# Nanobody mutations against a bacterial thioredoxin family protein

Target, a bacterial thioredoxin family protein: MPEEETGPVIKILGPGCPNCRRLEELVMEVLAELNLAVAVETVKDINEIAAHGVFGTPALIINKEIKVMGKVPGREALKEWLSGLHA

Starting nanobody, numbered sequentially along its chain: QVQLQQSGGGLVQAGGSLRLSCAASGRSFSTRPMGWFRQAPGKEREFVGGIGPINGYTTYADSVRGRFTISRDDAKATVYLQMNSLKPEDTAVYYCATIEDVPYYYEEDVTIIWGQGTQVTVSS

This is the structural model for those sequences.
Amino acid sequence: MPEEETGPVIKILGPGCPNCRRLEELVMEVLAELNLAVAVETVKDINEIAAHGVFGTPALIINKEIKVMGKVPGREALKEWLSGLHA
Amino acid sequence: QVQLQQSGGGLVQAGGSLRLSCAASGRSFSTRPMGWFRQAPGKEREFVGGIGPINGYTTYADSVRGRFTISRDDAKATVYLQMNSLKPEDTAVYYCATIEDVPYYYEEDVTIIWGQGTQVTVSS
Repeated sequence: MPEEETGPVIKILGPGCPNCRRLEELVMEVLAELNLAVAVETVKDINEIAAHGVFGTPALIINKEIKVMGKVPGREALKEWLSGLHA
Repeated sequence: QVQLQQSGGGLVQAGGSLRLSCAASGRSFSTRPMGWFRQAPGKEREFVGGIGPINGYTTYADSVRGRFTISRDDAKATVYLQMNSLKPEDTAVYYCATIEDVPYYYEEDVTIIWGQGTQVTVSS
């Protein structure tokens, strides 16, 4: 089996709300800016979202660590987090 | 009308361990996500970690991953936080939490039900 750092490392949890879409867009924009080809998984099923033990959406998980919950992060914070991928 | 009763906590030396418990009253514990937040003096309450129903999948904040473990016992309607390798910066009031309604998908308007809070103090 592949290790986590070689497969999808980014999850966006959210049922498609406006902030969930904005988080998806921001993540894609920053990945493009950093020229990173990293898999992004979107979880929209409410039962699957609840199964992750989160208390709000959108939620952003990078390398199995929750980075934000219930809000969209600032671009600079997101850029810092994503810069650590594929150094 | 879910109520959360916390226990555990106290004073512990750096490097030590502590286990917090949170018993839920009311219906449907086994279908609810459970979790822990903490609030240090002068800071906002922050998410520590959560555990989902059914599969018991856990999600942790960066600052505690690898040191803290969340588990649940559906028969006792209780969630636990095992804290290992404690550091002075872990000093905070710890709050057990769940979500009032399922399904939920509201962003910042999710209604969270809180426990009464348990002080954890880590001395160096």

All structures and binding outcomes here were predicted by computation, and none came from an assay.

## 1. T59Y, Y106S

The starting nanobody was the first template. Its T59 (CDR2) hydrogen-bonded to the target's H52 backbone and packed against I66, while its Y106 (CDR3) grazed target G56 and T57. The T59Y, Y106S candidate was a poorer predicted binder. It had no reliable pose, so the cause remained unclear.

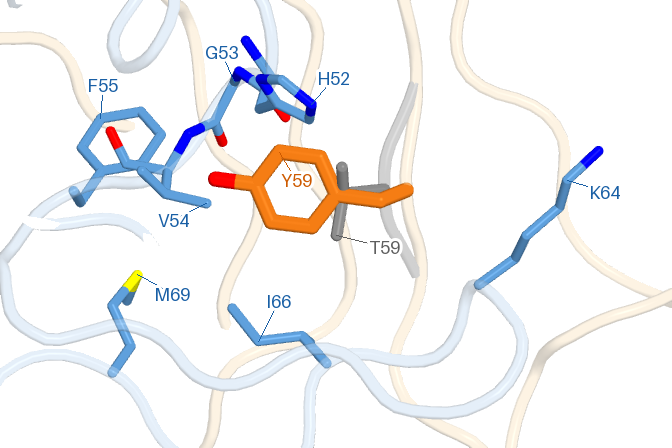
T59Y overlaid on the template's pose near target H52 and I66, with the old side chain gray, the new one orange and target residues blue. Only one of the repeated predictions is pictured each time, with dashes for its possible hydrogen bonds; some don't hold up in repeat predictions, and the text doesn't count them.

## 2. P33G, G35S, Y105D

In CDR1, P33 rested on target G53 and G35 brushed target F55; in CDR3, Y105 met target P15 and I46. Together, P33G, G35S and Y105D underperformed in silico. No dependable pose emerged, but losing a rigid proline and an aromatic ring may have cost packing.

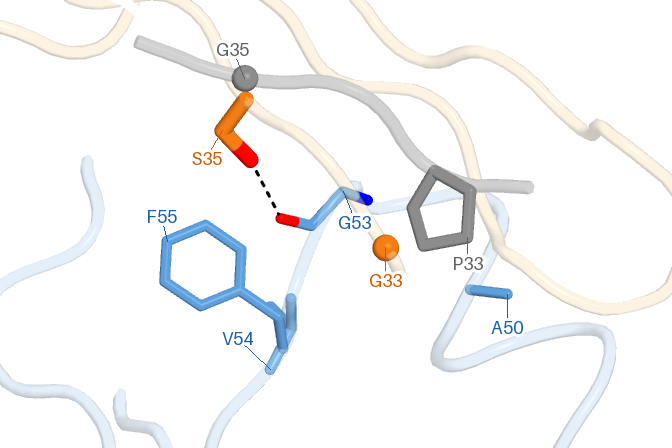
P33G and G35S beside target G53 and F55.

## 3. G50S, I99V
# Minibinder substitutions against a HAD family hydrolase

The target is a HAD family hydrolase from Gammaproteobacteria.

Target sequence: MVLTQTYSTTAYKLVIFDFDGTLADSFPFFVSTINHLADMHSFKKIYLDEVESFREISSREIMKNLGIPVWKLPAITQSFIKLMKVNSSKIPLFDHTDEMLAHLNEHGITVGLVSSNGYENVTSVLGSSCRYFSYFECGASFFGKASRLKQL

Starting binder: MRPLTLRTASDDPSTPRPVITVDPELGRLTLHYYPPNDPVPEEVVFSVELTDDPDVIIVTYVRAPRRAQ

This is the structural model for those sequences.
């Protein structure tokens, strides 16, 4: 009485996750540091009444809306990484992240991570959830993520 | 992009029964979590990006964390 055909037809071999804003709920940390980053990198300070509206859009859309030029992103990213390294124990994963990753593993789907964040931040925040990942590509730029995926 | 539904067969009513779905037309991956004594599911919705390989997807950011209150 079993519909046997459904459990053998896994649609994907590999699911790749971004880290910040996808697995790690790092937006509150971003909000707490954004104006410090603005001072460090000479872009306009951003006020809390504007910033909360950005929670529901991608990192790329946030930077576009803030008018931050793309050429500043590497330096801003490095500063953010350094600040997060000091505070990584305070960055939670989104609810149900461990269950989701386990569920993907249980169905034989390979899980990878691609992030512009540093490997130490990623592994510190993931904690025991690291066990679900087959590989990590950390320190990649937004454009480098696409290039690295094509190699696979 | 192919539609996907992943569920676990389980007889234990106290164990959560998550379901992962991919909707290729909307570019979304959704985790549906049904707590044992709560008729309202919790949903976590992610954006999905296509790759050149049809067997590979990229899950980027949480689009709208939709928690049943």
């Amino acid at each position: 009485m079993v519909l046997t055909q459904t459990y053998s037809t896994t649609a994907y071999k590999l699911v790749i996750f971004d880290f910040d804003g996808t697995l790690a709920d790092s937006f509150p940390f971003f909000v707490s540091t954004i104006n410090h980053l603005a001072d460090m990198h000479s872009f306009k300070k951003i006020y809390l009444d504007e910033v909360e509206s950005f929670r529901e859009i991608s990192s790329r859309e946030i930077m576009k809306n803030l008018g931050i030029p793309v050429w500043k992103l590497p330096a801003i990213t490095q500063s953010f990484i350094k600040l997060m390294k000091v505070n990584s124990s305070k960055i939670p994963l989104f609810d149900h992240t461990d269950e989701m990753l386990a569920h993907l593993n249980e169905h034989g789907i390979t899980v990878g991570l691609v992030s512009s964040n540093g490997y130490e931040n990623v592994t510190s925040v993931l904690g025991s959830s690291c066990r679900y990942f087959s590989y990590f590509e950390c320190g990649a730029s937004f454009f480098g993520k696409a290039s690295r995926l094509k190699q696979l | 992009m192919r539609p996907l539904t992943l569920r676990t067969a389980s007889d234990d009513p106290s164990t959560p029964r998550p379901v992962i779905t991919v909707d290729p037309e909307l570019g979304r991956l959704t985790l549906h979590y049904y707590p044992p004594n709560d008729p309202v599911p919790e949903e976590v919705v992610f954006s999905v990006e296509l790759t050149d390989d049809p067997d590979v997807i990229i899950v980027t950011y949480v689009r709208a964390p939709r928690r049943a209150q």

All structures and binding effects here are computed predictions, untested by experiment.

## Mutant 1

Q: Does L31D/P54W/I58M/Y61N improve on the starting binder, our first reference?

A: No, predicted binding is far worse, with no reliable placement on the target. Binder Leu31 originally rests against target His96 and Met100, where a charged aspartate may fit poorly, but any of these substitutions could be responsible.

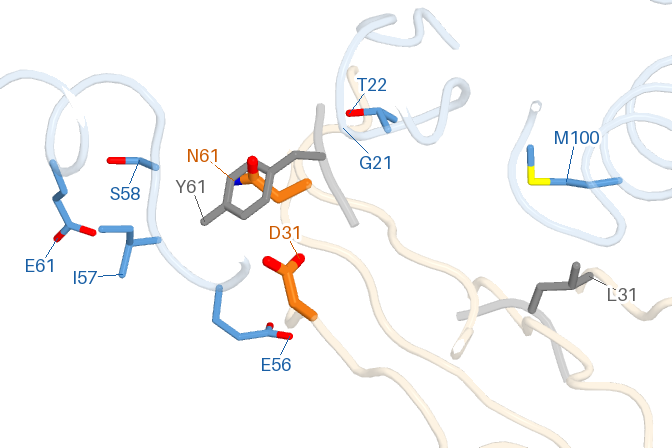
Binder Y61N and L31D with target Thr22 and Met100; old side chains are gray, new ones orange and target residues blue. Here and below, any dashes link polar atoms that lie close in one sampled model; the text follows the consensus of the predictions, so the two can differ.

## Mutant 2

Problem description:
The expected output is every line of the records in which the string "MPEEETGPVIKILGPGCPNCRRLEELVMEVLAELNLAVAVETVKDINEIAAHGVFGTPALIINKEIKVMGKVPGREALKEWLSGLHA" appears.

Result of this task:
Target, a bacterial thioredoxin family protein: MPEEETGPVIKILGPGCPNCRRLEELVMEVLAELNLAVAVETVKDINEIAAHGVFGTPALIINKEIKVMGKVPGREALKEWLSGLHA
Amino acid sequence: MPEEETGPVIKILGPGCPNCRRLEELVMEVLAELNLAVAVETVKDINEIAAHGVFGTPALIINKEIKVMGKVPGREALKEWLSGLHA
Repeated sequence: MPEEETGPVIKILGPGCPNCRRLEELVMEVLAELNLAVAVETVKDINEIAAHGVFGTPALIINKEIKVMGKVPGREALKEWLSGLHA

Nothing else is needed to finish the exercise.